About this exercise: What is the number of lines in the entries that contain the word "beside"? Answer with that figure alone.
[[ Dataset extract open ]]
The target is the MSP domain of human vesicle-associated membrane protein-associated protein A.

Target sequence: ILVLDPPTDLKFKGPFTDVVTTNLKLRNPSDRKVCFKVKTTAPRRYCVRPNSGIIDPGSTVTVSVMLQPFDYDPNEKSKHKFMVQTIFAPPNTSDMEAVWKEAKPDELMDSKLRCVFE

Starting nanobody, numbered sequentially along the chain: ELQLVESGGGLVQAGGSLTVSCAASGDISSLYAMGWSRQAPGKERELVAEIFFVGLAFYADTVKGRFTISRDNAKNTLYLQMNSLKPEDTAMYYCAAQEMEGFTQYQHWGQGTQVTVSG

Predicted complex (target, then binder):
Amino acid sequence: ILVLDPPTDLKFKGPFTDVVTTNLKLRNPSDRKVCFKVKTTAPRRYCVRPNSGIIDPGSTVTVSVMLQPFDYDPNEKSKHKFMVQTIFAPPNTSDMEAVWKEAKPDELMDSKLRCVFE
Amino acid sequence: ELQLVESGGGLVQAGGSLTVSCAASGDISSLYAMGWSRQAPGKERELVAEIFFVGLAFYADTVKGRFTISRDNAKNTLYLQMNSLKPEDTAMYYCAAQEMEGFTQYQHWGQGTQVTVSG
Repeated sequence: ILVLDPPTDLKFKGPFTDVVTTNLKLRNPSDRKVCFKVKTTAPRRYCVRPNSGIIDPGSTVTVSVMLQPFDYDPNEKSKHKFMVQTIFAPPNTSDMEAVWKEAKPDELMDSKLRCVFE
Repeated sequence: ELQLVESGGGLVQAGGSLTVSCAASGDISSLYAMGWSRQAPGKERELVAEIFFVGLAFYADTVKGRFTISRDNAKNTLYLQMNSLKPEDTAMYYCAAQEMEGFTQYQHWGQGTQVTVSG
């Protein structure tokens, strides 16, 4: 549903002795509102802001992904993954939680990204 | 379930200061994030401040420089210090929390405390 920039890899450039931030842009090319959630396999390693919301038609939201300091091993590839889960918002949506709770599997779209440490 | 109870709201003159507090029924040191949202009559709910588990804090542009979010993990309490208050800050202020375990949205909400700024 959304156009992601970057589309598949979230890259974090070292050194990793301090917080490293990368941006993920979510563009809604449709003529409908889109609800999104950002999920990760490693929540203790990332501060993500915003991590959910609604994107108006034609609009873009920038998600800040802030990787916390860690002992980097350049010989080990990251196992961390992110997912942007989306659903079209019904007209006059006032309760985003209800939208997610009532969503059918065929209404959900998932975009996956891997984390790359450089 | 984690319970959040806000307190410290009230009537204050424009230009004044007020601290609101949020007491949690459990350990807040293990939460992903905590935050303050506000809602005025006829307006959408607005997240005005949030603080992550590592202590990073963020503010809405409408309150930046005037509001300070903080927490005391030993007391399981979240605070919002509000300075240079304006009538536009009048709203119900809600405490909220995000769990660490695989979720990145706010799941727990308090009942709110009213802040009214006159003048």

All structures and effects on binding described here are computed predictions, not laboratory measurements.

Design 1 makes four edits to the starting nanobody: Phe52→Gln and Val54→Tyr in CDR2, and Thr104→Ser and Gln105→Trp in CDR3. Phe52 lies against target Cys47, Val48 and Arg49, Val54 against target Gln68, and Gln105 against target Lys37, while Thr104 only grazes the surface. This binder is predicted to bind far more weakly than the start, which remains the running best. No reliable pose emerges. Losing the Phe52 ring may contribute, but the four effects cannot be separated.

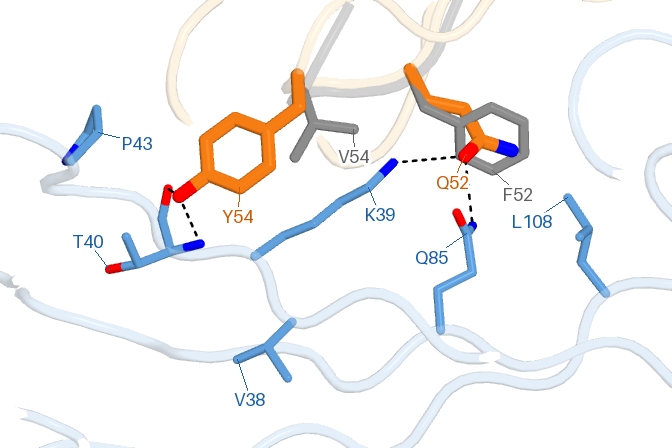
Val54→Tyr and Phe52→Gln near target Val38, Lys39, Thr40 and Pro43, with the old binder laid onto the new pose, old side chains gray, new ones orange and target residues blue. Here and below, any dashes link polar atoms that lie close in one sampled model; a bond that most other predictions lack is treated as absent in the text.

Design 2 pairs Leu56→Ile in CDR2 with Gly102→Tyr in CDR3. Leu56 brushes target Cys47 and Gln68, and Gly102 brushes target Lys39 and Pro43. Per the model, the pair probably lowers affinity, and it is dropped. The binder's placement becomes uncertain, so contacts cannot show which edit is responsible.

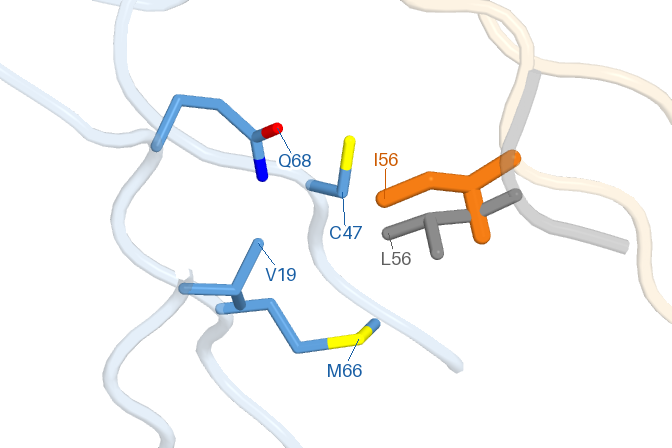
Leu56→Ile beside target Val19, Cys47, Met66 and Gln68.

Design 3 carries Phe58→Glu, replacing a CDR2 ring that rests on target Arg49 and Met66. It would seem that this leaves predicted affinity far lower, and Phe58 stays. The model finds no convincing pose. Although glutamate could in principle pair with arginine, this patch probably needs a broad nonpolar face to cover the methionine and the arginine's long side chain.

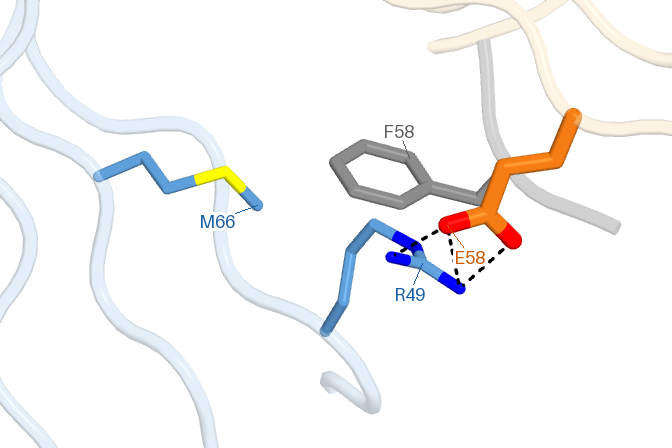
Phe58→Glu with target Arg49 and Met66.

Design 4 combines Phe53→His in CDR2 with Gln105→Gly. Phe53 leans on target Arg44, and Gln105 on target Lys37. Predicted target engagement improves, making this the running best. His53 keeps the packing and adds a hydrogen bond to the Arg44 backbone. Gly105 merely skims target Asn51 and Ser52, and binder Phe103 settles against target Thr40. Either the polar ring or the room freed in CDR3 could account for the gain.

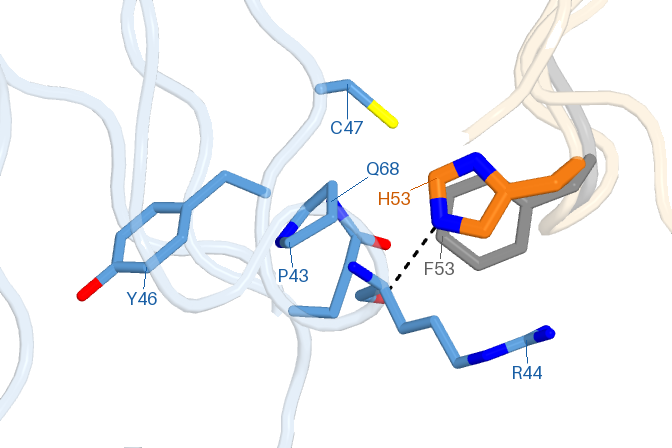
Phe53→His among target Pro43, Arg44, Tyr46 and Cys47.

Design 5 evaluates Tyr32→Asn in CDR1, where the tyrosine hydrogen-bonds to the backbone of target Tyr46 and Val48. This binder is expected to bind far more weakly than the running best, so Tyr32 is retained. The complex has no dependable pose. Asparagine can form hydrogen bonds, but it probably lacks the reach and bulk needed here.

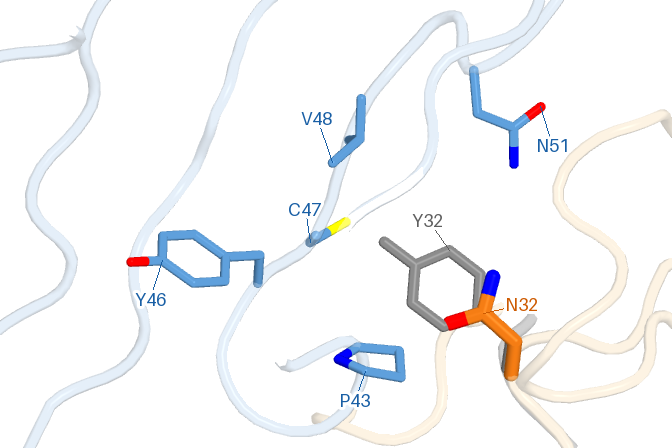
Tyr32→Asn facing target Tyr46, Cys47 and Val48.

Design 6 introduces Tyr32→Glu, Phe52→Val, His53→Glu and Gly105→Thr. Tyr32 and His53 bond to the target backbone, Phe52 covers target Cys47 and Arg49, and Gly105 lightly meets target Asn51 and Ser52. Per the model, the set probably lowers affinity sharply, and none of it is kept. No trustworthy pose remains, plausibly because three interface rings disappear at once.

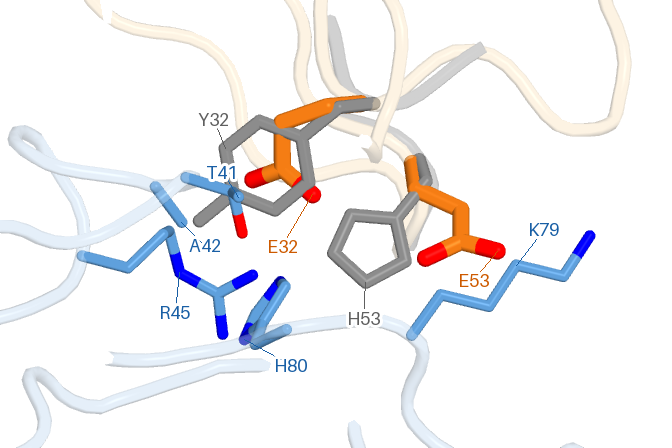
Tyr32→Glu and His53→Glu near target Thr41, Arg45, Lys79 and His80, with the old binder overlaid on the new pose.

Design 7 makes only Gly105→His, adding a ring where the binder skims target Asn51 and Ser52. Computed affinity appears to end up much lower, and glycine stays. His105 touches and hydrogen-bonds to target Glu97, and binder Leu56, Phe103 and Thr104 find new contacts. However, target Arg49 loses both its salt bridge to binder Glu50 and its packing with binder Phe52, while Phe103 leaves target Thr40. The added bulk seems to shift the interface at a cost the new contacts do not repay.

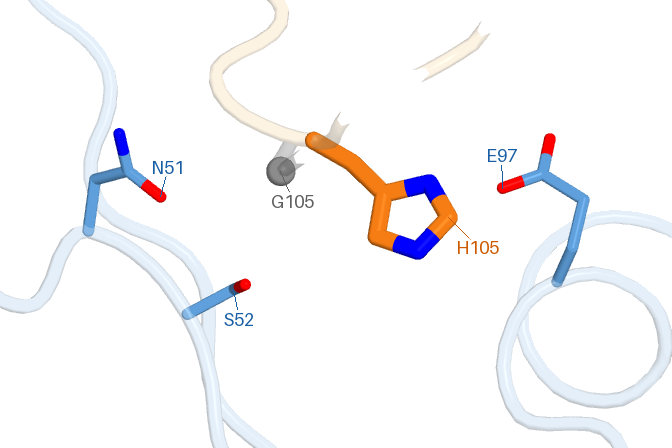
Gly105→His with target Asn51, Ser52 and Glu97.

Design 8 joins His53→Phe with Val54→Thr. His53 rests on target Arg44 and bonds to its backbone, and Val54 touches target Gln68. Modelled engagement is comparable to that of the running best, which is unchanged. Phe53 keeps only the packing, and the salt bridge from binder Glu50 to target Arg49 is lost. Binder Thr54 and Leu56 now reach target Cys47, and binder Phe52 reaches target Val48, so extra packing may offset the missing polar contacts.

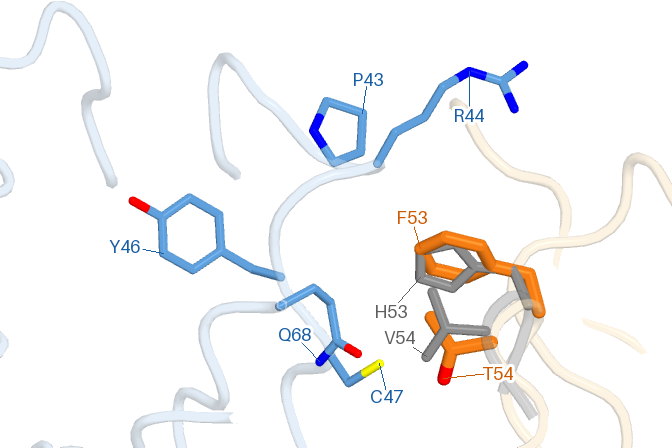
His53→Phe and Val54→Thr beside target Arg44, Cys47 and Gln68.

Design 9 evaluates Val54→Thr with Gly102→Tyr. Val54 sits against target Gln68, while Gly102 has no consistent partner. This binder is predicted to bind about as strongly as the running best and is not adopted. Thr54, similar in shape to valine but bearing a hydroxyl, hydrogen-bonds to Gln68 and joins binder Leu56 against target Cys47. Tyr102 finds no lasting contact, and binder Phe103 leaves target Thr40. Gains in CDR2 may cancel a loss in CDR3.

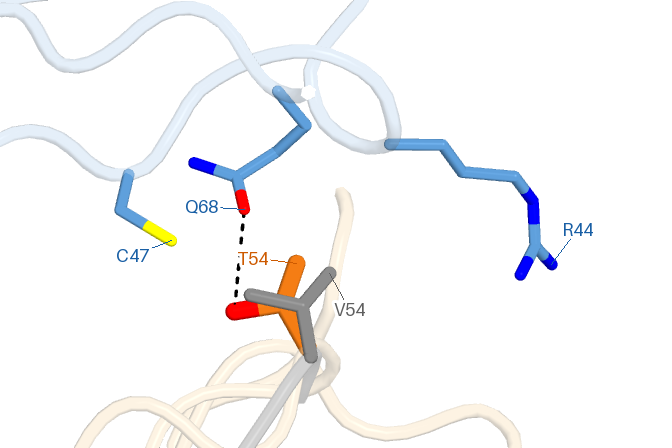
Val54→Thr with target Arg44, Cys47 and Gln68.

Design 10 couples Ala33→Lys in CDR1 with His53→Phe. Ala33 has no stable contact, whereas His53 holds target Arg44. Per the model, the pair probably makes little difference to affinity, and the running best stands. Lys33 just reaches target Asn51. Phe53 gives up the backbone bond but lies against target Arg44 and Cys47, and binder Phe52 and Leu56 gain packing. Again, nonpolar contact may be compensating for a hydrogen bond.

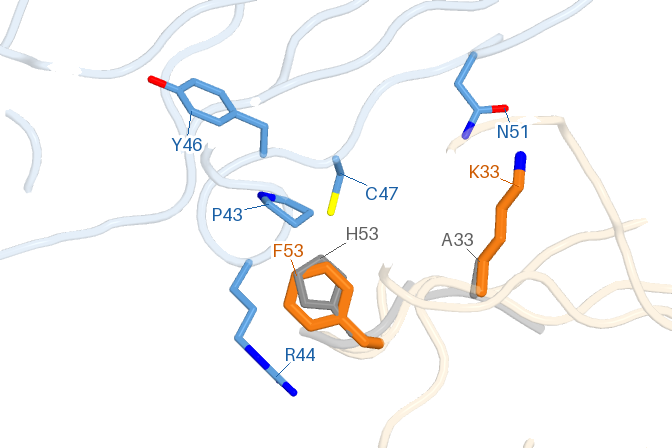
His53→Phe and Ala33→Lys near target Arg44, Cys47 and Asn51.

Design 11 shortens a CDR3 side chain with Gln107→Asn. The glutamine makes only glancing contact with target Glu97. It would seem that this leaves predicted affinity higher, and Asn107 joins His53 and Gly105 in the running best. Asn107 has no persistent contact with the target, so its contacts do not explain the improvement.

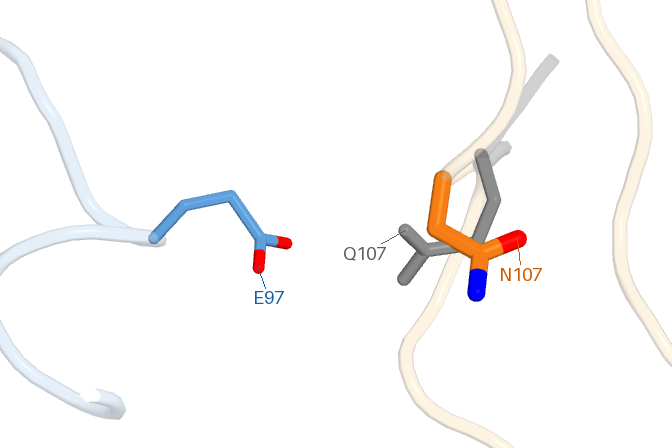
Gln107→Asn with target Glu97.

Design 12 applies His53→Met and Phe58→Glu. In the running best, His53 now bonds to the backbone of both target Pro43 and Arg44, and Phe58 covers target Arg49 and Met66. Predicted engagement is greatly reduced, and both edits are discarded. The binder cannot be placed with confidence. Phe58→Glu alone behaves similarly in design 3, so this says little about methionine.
[[ Dataset extract closed ]]
Written answer: 2